Recent study of Kelaiditi et al. [37], which examined the association between adherence of Mediterranean dietary pattern and skeletal muscle mass in women, concluded that this pattern only prevents from reduction of leg explosive power, but not loss of skeletal muscle and grip strength in women aged over 50 years. This study did not analyze the sarcopenic condition in subjects so that the relationship between Mediterranean pattern with sarcopenia is not determined.

The strengths of our study are that sarcopenia was defined based on EWGSOP criteria, we used from a validated FFQ, energy intake was controlled for in our analysis and to our knowledge, and this is the first study to examine the relation between dietary pattern and sarcopenia among menopausal women.

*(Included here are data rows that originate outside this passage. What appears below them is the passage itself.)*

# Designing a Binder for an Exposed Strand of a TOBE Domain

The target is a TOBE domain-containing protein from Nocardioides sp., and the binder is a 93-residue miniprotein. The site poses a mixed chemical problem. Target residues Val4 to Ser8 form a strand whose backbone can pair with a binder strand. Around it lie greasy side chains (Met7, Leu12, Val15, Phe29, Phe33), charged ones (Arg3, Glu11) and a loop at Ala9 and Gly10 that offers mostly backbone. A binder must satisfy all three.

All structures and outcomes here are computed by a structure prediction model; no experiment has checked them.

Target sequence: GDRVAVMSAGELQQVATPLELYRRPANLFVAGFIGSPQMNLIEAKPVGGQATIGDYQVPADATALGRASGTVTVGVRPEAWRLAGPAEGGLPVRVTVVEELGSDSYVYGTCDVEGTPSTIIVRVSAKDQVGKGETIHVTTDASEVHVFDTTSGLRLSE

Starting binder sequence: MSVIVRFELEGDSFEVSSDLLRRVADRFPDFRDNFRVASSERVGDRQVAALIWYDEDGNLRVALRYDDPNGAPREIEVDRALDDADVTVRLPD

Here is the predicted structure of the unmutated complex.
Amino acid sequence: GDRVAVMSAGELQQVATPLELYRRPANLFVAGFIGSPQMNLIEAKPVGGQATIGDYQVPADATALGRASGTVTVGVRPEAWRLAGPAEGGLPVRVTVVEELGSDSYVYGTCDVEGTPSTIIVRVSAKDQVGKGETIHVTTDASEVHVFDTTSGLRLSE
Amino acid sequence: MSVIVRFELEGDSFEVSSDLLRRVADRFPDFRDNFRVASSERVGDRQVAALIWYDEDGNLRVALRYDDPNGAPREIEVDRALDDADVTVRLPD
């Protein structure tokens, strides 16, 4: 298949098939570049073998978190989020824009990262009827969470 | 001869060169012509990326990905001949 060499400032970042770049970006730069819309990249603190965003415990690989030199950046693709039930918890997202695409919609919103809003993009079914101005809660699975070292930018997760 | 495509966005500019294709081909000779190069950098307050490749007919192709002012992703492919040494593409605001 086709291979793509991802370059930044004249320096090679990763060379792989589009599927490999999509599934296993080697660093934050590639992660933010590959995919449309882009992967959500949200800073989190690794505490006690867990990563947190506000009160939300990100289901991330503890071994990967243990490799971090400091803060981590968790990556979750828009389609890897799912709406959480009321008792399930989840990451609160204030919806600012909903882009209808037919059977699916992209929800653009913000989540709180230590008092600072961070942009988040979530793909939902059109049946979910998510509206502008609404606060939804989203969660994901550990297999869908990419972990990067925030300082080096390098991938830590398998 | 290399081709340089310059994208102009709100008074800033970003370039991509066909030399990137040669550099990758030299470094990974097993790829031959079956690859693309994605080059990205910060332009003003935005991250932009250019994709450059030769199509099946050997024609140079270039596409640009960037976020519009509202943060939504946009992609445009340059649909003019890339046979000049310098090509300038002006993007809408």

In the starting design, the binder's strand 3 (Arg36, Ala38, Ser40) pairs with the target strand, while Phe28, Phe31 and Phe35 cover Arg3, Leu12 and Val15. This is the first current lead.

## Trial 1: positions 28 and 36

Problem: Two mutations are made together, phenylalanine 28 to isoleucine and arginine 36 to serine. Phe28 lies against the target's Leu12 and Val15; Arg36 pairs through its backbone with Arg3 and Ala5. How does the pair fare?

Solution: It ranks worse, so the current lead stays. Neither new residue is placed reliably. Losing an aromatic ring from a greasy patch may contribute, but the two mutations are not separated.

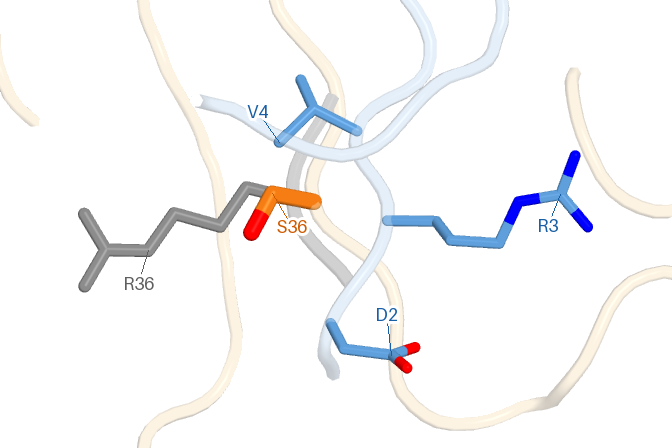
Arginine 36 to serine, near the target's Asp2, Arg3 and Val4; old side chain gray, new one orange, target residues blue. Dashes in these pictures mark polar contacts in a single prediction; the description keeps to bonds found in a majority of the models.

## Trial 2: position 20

This study has several limitations: first, the study design was cross-sectional, which makes the inference of causality difficult. Second, due to budget constraints, we used from BIA machine for muscle mass estimation, while computed tomography (CT-scan), magnetic resonance imaging (MRI) and dual energy X-ray absorptiometry (DEXA) are more accurate than BIA [2]. Nevertheless, it considered a valid and reliable method, and commonly implemented in previous studies [38]. Moreover, the squeeze bulb vigorimeter was used instead of the more commonly used Jamar handheld dynamometer. Third, although FFQ is a standard instrument to assess long-term dietary intake, estimates of food consumption from an FFQ are not precise and there is always the possibility of measurement error [39]. Fourth, the limited number of participants may have caused reduced statistical power in multivariable analyses thus making it impossible to conduct a stratified analysis by age.

In conclusion, findings from this study show that Mediterranean pattern has a protective association for sarcopenia in menopausal women, but there is no association between Western pattern and sarcopenia.